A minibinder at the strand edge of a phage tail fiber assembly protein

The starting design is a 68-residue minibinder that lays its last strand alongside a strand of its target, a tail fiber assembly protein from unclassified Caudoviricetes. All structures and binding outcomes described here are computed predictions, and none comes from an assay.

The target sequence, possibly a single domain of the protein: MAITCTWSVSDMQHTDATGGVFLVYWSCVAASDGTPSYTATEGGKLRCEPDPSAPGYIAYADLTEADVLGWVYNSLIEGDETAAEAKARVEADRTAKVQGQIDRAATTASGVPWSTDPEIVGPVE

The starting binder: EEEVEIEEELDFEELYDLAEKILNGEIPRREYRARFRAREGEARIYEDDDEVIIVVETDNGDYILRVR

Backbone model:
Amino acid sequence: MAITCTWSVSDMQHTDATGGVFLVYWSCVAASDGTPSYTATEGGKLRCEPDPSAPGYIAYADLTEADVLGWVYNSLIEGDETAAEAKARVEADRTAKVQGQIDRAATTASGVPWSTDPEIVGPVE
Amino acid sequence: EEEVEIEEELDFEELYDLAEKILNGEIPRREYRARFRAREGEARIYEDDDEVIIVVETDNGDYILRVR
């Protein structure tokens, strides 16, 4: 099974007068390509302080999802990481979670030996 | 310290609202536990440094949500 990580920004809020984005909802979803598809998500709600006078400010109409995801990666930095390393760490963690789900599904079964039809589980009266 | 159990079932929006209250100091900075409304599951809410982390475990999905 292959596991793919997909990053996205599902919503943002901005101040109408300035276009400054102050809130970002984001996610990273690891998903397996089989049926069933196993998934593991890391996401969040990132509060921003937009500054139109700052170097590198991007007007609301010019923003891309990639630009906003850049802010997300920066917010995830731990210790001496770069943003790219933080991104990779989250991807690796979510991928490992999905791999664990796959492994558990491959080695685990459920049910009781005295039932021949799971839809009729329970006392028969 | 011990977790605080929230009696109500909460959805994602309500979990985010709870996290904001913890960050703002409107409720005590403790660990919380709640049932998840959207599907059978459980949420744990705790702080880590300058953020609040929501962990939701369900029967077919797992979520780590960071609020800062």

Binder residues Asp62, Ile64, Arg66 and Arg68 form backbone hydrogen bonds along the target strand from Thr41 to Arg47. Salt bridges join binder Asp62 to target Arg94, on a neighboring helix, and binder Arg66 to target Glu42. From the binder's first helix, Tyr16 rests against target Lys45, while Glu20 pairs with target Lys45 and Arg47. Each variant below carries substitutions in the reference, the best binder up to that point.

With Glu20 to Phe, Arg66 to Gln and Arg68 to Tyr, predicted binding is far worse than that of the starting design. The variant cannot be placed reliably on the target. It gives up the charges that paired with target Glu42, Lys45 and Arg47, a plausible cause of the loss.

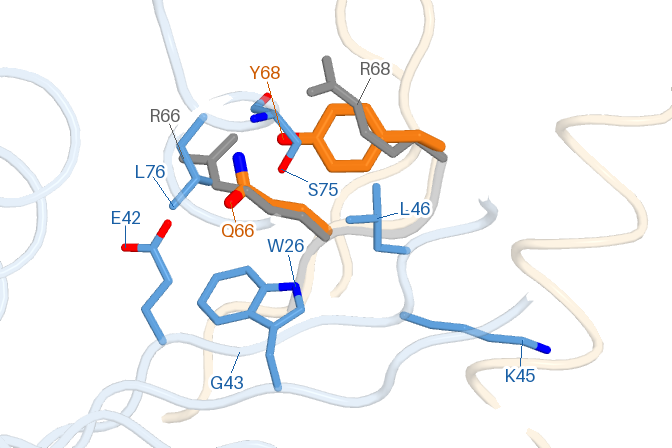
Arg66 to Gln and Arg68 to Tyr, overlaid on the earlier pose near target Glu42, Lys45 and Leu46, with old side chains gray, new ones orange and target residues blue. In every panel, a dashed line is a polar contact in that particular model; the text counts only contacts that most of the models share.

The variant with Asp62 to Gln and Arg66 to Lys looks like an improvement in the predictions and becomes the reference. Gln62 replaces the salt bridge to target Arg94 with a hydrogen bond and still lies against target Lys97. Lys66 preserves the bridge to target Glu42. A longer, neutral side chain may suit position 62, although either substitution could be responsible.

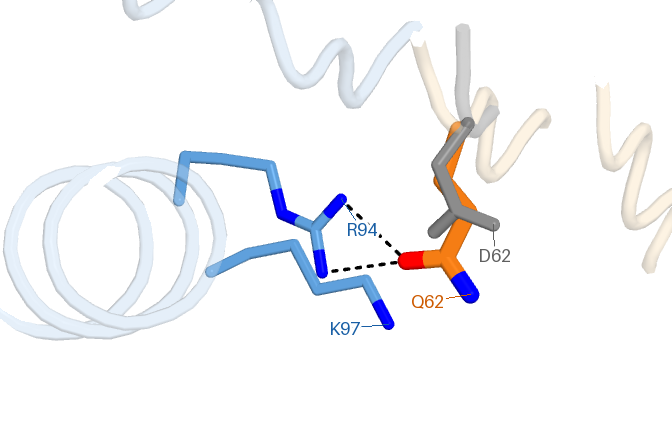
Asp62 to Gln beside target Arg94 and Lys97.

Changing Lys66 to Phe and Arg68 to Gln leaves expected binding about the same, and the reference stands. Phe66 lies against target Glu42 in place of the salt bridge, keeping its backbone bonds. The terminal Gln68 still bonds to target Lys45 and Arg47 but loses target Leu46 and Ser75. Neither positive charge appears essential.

****************************************

**Problem:** Your response must consist of the material above, reproduced word for word, with the images omitted.

**Written answer:**
A minibinder at the strand edge of a phage tail fiber assembly protein

The starting design is a 68-residue minibinder that lays its last strand alongside a strand of its target, a tail fiber assembly protein from unclassified Caudoviricetes. All structures and binding outcomes described here are computed predictions, and none comes from an assay.

The target sequence, possibly a single domain of the protein: MAITCTWSVSDMQHTDATGGVFLVYWSCVAASDGTPSYTATEGGKLRCEPDPSAPGYIAYADLTEADVLGWVYNSLIEGDETAAEAKARVEADRTAKVQGQIDRAATTASGVPWSTDPEIVGPVE

The starting binder: EEEVEIEEELDFEELYDLAEKILNGEIPRREYRARFRAREGEARIYEDDDEVIIVVETDNGDYILRVR

Backbone model:
Amino acid sequence: MAITCTWSVSDMQHTDATGGVFLVYWSCVAASDGTPSYTATEGGKLRCEPDPSAPGYIAYADLTEADVLGWVYNSLIEGDETAAEAKARVEADRTAKVQGQIDRAATTASGVPWSTDPEIVGPVE
Amino acid sequence: EEEVEIEEELDFEELYDLAEKILNGEIPRREYRARFRAREGEARIYEDDDEVIIVVETDNGDYILRVR
């Protein structure tokens, strides 16, 4: 099974007068390509302080999802990481979670030996 | 310290609202536990440094949500 990580920004809020984005909802979803598809998500709600006078400010109409995801990666930095390393760490963690789900599904079964039809589980009266 | 159990079932929006209250100091900075409304599951809410982390475990999905 292959596991793919997909990053996205599902919503943002901005101040109408300035276009400054102050809130970002984001996610990273690891998903397996089989049926069933196993998934593991890391996401969040990132509060921003937009500054139109700052170097590198991007007007609301010019923003891309990639630009906003850049802010997300920066917010995830731990210790001496770069943003790219933080991104990779989250991807690796979510991928490992999905791999664990796959492994558990491959080695685990459920049910009781005295039932021949799971839809009729329970006392028969 | 011990977790605080929230009696109500909460959805994602309500979990985010709870996290904001913890960050703002409107409720005590403790660990919380709640049932998840959207599907059978459980949420744990705790702080880590300058953020609040929501962990939701369900029967077919797992979520780590960071609020800062």

Binder residues Asp62, Ile64, Arg66 and Arg68 form backbone hydrogen bonds along the target strand from Thr41 to Arg47. Salt bridges join binder Asp62 to target Arg94, on a neighboring helix, and binder Arg66 to target Glu42. From the binder's first helix, Tyr16 rests against target Lys45, while Glu20 pairs with target Lys45 and Arg47. Each variant below carries substitutions in the reference, the best binder up to that point.

With Glu20 to Phe, Arg66 to Gln and Arg68 to Tyr, predicted binding is far worse than that of the starting design. The variant cannot be placed reliably on the target. It gives up the charges that paired with target Glu42, Lys45 and Arg47, a plausible cause of the loss.

Arg66 to Gln and Arg68 to Tyr, overlaid on the earlier pose near target Glu42, Lys45 and Leu46, with old side chains gray, new ones orange and target residues blue. In every panel, a dashed line is a polar contact in that particular model; the text counts only contacts that most of the models share.

The variant with Asp62 to Gln and Arg66 to Lys looks like an improvement in the predictions and becomes the reference. Gln62 replaces the salt bridge to target Arg94 with a hydrogen bond and still lies against target Lys97. Lys66 preserves the bridge to target Glu42. A longer, neutral side chain may suit position 62, although either substitution could be responsible.

Asp62 to Gln beside target Arg94 and Lys97.

Changing Lys66 to Phe and Arg68 to Gln leaves expected binding about the same, and the reference stands. Phe66 lies against target Glu42 in place of the salt bridge, keeping its backbone bonds. The terminal Gln68 still bonds to target Lys45 and Arg47 but loses target Leu46 and Ser75. Neither positive charge appears essential.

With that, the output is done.